Таким образом, изобретение позволяет повысить эффективность генетической трансформации древесных растений путем использования индикатора своевременного прекращения стадии кокультивации с агробактериями, что предотвращает как недостаточную, так и избыточную продолжительность стадии кокультивации.

Краткое описание чертежей

Фиг. 1. ПЦР-анализ трансгенных растений груши, содержащих ген gus. М -молекулярный маркер, К1 - ДНК плазмиды pBI121 (положительный контроль), К2, К3 - ДНК трансгенных растений (положительный контроль), -К - ДНК нетрансформированного растения (отрицательный контроль), 1-6 - ДНК трансформантов груши различных линий.

Фиг. 2. ПЦР-анализ трансгенных растений осины, содержащих ген Xeg. М2 - молекулярный маркер, H₂O - отрицательный контроль реакции, pBI-Xeg - плазмидная ДНК (положительный контроль), Pt - ДНК нетрансформированного растения (отрицательный контроль), Pt XI PtXIVXeg…, PtXVXeg… - ДНК трансформантов осины различных линий.

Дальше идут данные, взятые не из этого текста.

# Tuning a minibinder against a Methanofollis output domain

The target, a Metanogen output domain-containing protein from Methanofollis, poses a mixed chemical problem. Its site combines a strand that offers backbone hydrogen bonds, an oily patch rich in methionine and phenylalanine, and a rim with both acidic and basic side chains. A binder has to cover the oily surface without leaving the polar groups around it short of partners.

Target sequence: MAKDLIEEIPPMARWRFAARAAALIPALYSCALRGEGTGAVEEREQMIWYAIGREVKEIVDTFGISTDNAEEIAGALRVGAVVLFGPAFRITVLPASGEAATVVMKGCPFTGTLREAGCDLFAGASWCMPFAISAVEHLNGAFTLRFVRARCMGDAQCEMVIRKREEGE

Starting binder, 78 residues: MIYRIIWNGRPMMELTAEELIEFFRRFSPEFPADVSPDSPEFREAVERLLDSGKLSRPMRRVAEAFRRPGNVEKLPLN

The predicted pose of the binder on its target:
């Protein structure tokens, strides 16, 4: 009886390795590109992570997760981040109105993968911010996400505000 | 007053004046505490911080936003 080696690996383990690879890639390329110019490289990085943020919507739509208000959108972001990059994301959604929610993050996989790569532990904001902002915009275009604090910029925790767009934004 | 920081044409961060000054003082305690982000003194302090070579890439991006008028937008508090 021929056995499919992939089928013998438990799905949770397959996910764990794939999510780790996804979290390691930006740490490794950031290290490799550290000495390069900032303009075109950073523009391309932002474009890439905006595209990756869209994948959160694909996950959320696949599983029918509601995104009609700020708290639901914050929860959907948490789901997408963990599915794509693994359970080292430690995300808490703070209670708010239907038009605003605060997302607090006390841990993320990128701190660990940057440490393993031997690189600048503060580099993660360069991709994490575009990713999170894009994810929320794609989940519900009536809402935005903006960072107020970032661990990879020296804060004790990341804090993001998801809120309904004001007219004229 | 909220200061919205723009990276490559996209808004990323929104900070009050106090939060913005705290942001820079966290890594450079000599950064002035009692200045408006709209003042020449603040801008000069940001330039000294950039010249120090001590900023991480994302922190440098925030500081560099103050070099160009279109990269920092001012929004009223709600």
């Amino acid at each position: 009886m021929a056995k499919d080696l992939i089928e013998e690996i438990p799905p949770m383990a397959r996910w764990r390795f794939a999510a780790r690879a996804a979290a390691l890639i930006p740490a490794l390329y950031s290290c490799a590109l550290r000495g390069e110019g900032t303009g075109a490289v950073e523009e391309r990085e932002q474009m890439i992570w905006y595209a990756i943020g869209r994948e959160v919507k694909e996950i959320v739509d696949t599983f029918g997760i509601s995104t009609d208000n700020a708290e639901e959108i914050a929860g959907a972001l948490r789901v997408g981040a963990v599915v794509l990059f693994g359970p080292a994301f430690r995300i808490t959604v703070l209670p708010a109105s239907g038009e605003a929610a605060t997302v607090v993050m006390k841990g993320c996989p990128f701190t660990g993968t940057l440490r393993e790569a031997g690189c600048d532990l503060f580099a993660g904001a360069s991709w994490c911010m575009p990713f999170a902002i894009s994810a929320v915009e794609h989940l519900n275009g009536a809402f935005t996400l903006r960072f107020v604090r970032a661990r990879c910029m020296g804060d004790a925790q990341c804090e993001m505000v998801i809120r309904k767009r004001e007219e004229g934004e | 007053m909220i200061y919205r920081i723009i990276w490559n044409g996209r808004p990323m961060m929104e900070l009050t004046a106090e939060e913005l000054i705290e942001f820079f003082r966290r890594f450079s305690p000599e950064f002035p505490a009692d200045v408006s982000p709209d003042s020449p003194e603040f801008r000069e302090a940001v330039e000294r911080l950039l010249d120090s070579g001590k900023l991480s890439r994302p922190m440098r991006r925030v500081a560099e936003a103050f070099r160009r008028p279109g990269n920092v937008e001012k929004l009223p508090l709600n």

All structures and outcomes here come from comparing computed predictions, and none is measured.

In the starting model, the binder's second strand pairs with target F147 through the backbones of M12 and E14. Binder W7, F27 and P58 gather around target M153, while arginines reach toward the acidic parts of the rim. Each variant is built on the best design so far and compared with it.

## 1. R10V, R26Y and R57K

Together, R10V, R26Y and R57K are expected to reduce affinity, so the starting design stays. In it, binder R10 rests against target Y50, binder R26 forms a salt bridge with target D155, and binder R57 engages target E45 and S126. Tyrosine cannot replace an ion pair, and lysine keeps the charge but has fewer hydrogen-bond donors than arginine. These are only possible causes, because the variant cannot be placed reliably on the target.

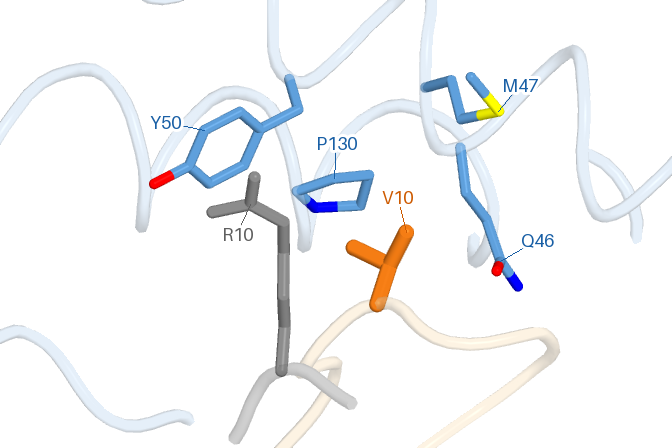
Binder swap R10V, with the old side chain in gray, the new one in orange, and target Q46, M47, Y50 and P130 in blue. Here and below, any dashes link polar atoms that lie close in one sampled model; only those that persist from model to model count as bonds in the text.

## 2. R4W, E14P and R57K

Фиг. 3. ПЦР-анализ трансгенных растений осины, содержащих ген Lac. М - молекулярный маркер, H₂O - отрицательный контроль реакции, +K - ДНК плазмиды pBI-Lac (положительный контроль), -К - ДНК нетрансформированного растения (отрицательный контроль), 1-15 - ДНК трансформантов осины различных линий.

Фиг. 4. ПЦР-анализ трансгенных растений березы, содержащих ген GS. М - молекулярный маркер, +К - ДНК плазмиды pGS (положительный контроль), -К - ДНК нетрансформированного растения (отрицательный контроль), H₂O - отрицательный контроль реакции, 1-6 - ДНК трансформантов березы различных линий.